TRUSTS

 

If used correctly, trusts provide flexibility and control over your

 assets when you die.  Since I began to practice law in 1988, I have

 used trusts in a variety of situations, such as the following:

   

   1.       Credit Shelter Trust (A-B Trust):           This trust enables you to utilize

     your exemption from estate tax, which is $2 million for 2008.   So the first

     $2 million of your assets avoid estate tax.  However, you must include

     language in your Will in order to utilize this exemption.

 

 

2.   QTIP Trust (Qualified Terminable Interest Property):      You are able to

 

 control the remainder of your assets in excess of your exemption by

 

 transferring them to this trust.  This trust may be beneficial where an

 

 individual has multiple marriages or where a surviving spouse has

 

 limited financial experience and  a trustee will be appointed for the

 

 surviving spouse’s benefit.

 

 

3.    QDOT Trust (Qualified Domestic Trust):           If one or both spouses are

 

 not US citizens, the rules are different.  A QDOT allows for assets to be held

 

 in trust for the noncitizen spouse without incurring an estate tax, thereby

 

 deferring the tax until the spouse's death or the assets are withdrawn. 

 

 Technical requirements must be satisfied in order for a surviving

 

 noncitizen spouse to use the unlimited marital deduction.

 

 

4.     Disclaimer Trust: A disclaimer is the refusal to accept benefits conferred

 

 by will or by operation of law.  A disclaimer enables a surviving spouse to

 

 transfer assets to the trust by disclaiming ownership in those assets. 

 

 Disclaimed property is transferred to the trust without being taxed.

 

 

5.     See-Through Trust:    If the trust qualifies as a "see-through trust," the IRS

 

 permits the use of the oldest trust beneficiary's life expectancy for

 

 purposes of required minimum distributions. This is especially beneficial

 

 when the trust is for minor children.
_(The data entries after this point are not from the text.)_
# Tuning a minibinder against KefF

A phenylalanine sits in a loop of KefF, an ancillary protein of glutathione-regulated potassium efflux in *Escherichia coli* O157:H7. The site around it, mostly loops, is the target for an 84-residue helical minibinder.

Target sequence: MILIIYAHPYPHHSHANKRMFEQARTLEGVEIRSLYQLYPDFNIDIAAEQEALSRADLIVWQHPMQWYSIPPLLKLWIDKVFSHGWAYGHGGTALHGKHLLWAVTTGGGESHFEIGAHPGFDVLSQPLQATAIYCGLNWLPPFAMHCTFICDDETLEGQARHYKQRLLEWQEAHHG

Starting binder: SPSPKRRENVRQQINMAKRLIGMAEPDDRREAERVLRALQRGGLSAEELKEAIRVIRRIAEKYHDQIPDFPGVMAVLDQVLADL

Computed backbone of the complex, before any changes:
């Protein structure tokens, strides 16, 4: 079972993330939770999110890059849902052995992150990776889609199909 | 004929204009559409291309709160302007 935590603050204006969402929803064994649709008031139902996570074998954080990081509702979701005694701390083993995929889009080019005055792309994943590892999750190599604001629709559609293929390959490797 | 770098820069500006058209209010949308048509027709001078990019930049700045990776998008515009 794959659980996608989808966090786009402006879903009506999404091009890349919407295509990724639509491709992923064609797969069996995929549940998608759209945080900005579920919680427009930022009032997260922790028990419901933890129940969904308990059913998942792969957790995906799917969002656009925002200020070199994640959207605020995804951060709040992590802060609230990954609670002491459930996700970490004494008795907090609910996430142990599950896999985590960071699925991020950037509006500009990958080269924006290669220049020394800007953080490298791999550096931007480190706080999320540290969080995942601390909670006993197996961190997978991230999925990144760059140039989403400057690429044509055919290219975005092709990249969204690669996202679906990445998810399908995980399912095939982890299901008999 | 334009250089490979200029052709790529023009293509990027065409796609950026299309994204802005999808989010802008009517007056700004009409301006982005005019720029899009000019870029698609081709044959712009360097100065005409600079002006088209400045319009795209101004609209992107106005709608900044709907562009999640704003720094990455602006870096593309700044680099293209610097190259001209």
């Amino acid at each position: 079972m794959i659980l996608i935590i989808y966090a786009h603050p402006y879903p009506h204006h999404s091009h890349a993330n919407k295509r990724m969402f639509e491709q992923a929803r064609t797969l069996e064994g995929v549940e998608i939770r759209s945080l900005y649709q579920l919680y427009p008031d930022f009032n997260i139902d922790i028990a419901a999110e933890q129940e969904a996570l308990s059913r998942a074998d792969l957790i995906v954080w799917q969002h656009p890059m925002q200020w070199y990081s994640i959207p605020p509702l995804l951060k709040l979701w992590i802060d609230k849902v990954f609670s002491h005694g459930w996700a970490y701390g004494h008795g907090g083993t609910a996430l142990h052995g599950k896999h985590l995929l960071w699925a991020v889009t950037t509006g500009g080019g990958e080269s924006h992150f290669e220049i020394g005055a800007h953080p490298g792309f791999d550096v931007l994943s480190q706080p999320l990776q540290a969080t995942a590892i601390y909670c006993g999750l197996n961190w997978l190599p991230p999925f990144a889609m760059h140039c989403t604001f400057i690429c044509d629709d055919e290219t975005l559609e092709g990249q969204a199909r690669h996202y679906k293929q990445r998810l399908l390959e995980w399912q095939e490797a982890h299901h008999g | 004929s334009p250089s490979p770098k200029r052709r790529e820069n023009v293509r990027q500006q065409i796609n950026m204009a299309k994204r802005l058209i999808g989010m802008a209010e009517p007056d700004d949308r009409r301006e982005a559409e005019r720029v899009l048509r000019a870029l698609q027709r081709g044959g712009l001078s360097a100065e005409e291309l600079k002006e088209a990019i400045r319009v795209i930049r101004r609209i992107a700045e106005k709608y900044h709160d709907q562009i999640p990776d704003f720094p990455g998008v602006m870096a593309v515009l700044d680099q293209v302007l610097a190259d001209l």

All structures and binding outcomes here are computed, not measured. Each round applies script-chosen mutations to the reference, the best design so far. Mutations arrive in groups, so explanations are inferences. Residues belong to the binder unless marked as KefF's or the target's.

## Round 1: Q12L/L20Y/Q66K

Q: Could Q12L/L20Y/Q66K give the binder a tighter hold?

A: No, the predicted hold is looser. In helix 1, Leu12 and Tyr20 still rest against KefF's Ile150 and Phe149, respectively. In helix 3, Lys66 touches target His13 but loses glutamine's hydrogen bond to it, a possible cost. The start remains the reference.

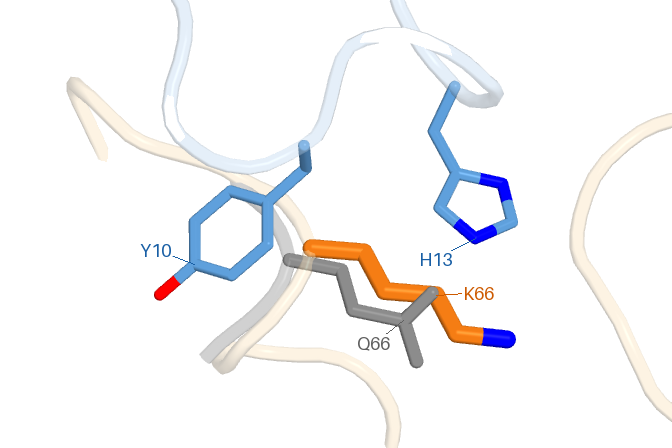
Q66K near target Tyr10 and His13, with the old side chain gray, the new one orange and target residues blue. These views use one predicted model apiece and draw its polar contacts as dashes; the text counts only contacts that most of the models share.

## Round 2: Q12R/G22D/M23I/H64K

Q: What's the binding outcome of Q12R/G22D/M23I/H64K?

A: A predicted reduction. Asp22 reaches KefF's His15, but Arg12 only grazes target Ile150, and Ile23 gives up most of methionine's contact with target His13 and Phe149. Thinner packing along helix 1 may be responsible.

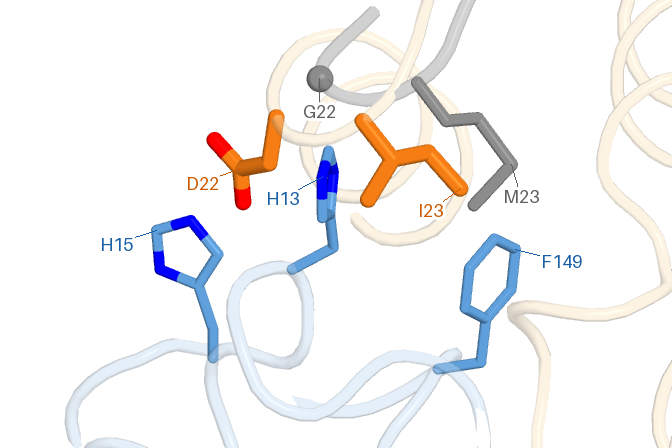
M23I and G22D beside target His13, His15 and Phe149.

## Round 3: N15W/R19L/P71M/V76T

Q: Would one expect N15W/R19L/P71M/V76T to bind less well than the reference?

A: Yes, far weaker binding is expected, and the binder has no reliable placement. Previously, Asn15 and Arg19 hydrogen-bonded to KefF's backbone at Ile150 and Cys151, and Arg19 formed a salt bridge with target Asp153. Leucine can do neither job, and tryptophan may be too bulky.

Since they most likely are

 

 significantly younger than you, they can benefit from a much longer

 

 applicable distribution period.  Indeed,   they have the potential for

 

 decades of tax-free growth of your assets.

 

 

 6.   Irrevocable Life Insurance Trust:       An irrevocable life insurance trust is

 

 created to own life insurance so that the benefit paid upon the death of

 

 the insured in not included in the insured’s estate and therefore avoids

 

 estate taxation.

 

 

  7.     Special Needs Trust (Supplemental Needs Trust):        This trust enables an

 

 individual with a mental or physical disability to have assets held in trust

 

 for his or her benefit.  This trust provides for supplemental and extra care

 

 over and above that which the government provides.  Monies held  by the

 

 trust are a noncountable resource and allow the disabled individual to

 

 qualify for available benefits and programs.

     

    8.  Living Trust (Revocable Trust):     The two most often-cited

     advantages of a living trust are its role in the event of the grantor’s

     incapacity and the avoidance of probate upon the grantor’s death.   The

     living trust typically provides that in the event of the grantor’s incapacity,

     a successor beneficiary automatically takes over the administration

     of trust property, thereby avoiding  public guardianship proceedings.